Palin’s popularity in Alaska fell drastically after her 2008 vice-presidential campaign and her decision to resign as governor the following summer. In 2018, when Palin suggested that she might challenge Sen. Lisa Murkowski, R-Alaska, after the moderate incumbent declined to support Brett Kavanaugh’s nomination to the Supreme Court, a poll conducted by Alaska Survey Research found that 31% of Alaskans had a favorable view of Palin.

Trump used his endorsement to criticize the campaign Palin’s onetime running mate, McCain – a moderate Republican who Trump has repeatedly attacked, even after the death of the senator from Arizona. Campaigning for president in 2015, Trump infamously said McCain was “not a war hero” despite his service in Vietnam and quipped that he liked “people that weren’t captured.”

Palin has largely stayed away from national politics for the past decade. But she continued to champion conservative causes and cultivate a following. Palin sold more than 2 million copies of her memoir, signed a lucrative contract with Fox News and starred in the TLC show “Sarah Palin’s Alaska.”

This year, she defied New York City’s coronavirus rules by dining out in the city while unvaccinated and took her long-running libel suit against the New York Times to trial.

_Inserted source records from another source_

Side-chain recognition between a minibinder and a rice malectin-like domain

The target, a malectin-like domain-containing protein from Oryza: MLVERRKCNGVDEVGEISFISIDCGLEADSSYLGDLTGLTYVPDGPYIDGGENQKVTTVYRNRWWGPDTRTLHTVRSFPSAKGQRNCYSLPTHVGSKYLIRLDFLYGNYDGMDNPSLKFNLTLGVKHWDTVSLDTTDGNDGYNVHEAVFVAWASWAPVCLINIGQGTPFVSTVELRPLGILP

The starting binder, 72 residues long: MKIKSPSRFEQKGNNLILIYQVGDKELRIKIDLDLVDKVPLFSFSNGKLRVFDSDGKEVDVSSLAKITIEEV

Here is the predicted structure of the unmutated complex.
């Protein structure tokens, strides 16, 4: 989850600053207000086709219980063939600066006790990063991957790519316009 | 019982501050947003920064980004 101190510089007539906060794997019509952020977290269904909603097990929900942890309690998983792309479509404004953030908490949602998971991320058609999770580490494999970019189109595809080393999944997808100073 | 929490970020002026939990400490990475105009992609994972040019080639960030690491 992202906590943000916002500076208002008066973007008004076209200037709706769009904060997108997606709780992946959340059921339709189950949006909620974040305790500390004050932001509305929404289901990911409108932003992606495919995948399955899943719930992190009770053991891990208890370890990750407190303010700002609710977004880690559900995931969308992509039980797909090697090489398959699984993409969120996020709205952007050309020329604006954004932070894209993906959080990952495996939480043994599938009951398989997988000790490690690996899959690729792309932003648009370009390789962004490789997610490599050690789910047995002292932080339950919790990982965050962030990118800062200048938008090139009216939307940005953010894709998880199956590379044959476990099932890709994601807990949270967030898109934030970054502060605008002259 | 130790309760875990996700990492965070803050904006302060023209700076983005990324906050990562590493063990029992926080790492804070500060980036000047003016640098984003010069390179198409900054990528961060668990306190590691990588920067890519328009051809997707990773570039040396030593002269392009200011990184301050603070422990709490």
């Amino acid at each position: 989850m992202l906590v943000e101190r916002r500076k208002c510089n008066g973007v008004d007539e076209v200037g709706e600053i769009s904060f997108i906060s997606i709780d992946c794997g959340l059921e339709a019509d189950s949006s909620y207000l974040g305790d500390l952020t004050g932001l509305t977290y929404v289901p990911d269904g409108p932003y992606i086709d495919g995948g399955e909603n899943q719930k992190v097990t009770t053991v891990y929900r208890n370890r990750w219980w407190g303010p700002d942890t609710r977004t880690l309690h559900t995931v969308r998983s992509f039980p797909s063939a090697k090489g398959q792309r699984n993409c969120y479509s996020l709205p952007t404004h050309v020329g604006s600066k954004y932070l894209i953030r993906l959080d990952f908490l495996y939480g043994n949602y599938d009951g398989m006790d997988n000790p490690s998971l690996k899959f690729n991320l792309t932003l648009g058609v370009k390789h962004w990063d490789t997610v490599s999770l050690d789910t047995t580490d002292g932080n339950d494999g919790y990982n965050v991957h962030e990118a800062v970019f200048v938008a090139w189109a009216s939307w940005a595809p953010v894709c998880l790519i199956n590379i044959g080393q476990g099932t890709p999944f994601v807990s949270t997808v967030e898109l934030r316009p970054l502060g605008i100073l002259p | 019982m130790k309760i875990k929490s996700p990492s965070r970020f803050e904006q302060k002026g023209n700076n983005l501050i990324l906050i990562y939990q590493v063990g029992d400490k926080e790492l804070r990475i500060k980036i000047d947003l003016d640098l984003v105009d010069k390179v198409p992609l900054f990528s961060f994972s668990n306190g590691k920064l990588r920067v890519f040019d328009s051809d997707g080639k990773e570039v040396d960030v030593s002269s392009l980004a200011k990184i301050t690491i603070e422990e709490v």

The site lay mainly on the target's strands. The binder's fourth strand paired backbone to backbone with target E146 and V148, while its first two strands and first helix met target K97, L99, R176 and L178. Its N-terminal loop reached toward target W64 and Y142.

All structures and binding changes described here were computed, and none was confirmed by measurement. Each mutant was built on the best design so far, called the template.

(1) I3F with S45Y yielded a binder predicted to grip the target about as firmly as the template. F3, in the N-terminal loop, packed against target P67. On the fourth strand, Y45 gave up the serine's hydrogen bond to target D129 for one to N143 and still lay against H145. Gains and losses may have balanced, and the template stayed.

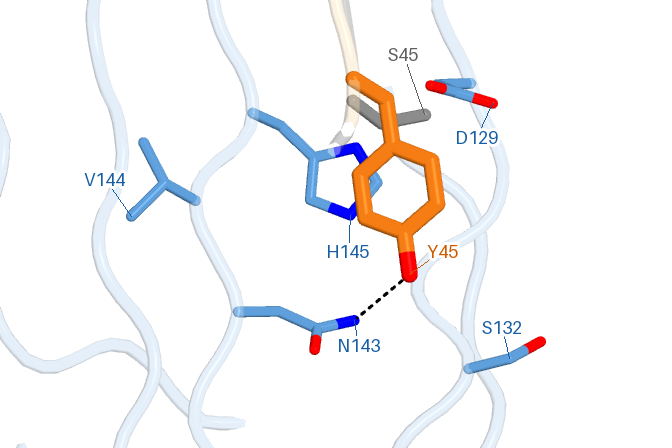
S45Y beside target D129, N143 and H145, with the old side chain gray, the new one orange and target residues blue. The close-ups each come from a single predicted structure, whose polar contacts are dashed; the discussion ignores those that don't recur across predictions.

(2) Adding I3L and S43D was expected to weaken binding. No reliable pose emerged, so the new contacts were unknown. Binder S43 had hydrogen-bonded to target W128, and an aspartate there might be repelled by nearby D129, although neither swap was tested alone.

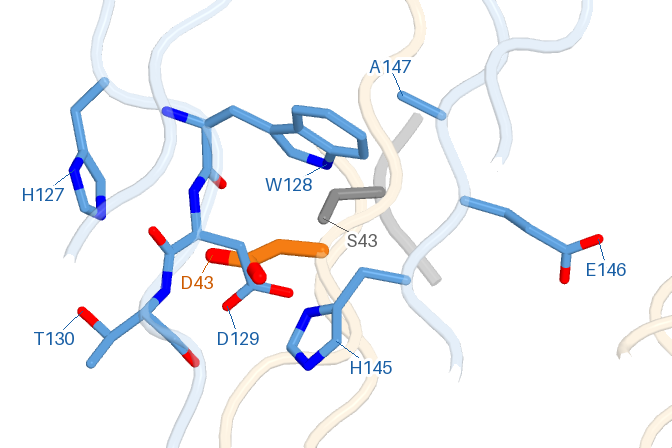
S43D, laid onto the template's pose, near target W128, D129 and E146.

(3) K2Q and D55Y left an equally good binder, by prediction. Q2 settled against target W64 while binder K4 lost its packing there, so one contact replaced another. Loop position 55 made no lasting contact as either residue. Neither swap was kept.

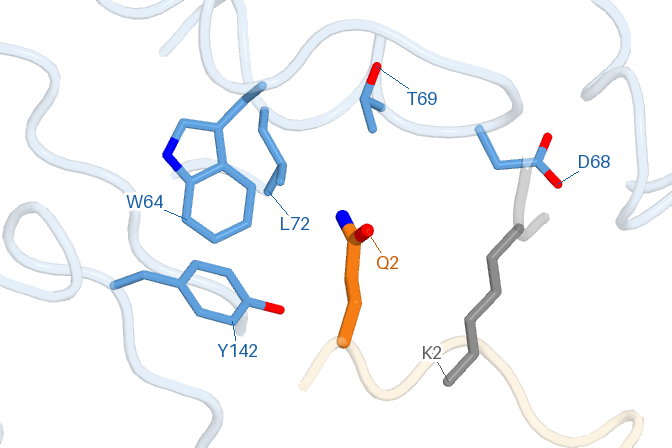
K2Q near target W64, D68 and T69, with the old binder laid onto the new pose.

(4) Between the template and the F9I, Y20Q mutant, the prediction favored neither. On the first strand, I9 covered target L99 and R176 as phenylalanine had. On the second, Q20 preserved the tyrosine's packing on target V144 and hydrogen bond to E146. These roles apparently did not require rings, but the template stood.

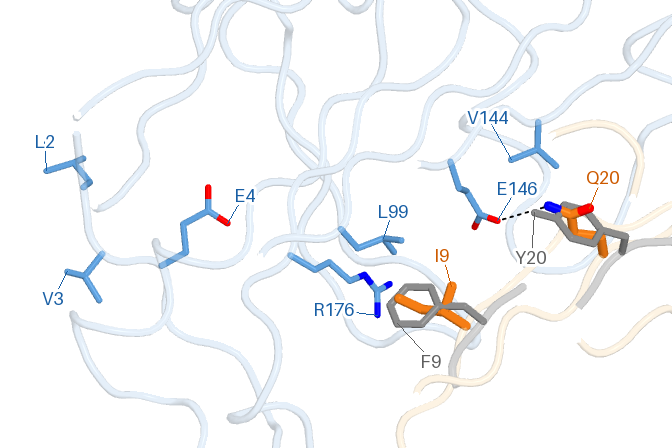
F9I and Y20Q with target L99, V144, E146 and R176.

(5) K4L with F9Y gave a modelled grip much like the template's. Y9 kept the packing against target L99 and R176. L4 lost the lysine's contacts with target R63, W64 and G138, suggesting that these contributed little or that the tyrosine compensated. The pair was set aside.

“What am I trying to accomplish? Justice, for people who expect the truth in the media,” Palin told reporters as she entered court. A judge dismissed the case in February, saying Palin did not show that the Times acted with “actual malice” even as he criticized the newspaper’s error in a 2017 editorial.

Like others who win Trump’s endorsement, Palin has helped amplify the former president’s debunked claims that rampant fraud marred the 2020 election.

“When there were shenanigans, obviously, in so many of the polling areas, the president has insisted that we look into where all these votes had come from,” she said last year while clashing with “Good Morning Britain” host Piers Morgan.